=== YOUR GOAL ===
Look below for the line containing "S54→R, overlaid on"; from there, print each line exactly up to and including the line containing "H29→N and F32→L beside", and stop.

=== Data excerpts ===
━━━

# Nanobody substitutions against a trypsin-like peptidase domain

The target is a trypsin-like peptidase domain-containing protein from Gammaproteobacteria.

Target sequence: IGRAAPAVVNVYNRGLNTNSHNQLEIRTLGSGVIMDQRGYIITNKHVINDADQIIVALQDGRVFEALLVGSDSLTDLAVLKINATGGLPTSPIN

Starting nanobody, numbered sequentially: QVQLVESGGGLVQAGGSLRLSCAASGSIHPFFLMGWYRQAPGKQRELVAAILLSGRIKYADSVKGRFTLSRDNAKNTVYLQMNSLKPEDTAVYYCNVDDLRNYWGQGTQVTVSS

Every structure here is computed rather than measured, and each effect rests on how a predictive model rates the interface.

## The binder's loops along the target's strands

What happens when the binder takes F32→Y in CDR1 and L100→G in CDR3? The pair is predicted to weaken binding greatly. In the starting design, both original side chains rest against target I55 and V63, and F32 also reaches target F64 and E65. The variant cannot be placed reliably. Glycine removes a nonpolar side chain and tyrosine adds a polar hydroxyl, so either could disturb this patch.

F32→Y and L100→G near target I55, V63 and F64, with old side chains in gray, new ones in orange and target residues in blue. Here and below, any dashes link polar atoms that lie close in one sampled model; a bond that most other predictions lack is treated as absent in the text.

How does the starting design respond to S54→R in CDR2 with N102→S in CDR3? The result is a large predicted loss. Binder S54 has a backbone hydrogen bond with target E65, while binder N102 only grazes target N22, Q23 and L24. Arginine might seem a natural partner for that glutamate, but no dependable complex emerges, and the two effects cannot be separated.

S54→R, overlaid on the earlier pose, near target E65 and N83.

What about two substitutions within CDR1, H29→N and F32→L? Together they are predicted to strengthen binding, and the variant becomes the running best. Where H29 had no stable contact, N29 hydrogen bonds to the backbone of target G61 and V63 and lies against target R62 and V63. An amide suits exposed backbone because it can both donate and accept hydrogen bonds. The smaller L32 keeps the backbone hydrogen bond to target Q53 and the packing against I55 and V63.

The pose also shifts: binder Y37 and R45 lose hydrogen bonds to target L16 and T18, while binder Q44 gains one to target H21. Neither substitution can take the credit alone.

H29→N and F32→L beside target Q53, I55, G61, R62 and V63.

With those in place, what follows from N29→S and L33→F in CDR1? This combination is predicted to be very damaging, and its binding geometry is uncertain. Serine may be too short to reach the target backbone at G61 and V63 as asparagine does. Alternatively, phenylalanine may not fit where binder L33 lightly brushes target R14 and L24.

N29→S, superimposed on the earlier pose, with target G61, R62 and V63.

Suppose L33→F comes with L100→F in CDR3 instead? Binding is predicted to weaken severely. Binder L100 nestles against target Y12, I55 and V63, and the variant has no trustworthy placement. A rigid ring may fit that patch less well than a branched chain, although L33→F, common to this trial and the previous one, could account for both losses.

━━━

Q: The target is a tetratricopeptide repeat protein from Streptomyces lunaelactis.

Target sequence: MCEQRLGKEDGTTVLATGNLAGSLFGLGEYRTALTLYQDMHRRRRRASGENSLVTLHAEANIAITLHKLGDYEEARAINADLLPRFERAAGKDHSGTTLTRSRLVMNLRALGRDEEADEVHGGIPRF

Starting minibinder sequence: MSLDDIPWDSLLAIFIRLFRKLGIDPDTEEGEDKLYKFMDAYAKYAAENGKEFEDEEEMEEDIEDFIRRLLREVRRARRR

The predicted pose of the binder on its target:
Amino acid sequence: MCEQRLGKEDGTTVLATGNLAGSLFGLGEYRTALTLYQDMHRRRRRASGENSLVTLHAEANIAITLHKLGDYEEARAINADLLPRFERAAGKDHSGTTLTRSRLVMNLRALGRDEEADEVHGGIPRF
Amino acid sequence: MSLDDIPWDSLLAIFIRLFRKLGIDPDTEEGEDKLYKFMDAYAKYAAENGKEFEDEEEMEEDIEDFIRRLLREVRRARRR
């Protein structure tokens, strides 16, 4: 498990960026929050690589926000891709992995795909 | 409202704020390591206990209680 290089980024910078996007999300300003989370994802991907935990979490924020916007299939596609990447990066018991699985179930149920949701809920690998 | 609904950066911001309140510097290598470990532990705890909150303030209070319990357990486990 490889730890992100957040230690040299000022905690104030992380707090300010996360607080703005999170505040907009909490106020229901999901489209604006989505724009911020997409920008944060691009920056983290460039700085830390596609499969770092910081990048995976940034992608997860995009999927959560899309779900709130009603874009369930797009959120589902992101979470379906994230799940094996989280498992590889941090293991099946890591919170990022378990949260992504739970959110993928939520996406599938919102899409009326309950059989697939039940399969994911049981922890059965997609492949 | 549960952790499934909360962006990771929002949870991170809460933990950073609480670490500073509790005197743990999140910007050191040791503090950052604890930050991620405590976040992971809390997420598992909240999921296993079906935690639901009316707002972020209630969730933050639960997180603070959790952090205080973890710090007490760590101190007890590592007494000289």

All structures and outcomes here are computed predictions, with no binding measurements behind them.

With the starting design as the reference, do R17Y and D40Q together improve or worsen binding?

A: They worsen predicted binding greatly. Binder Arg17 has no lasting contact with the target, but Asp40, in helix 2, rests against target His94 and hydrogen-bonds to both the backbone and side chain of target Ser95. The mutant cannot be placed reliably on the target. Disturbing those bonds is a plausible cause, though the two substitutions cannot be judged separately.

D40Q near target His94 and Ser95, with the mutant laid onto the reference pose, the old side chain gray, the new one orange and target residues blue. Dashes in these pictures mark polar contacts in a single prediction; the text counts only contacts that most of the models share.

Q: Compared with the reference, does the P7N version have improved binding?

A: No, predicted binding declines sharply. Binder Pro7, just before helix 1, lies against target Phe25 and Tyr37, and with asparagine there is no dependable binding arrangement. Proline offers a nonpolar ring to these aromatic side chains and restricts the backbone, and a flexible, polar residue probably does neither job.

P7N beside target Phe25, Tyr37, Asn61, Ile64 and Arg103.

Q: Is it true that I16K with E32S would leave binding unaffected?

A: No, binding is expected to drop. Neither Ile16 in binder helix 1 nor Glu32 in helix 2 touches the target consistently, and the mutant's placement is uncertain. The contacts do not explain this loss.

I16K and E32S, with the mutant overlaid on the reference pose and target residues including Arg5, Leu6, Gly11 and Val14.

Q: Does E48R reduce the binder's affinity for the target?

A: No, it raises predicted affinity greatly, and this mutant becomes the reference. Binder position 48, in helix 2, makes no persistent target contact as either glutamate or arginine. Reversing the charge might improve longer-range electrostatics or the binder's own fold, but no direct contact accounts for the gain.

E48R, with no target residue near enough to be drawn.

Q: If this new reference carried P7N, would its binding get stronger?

━━━

=== EXPECTED OUTPUT ===
S54→R, overlaid on the earlier pose, near target E65 and N83.

What about two substitutions within CDR1, H29→N and F32→L? Together they are predicted to strengthen binding, and the variant becomes the running best. Where H29 had no stable contact, N29 hydrogen bonds to the backbone of target G61 and V63 and lies against target R62 and V63. An amide suits exposed backbone because it can both donate and accept hydrogen bonds. The smaller L32 keeps the backbone hydrogen bond to target Q53 and the packing against I55 and V63.

The pose also shifts: binder Y37 and R45 lose hydrogen bonds to target L16 and T18, while binder Q44 gains one to target H21. Neither substitution can take the credit alone.

H29→N and F32→L beside target Q53, I55, G61, R62 and V63.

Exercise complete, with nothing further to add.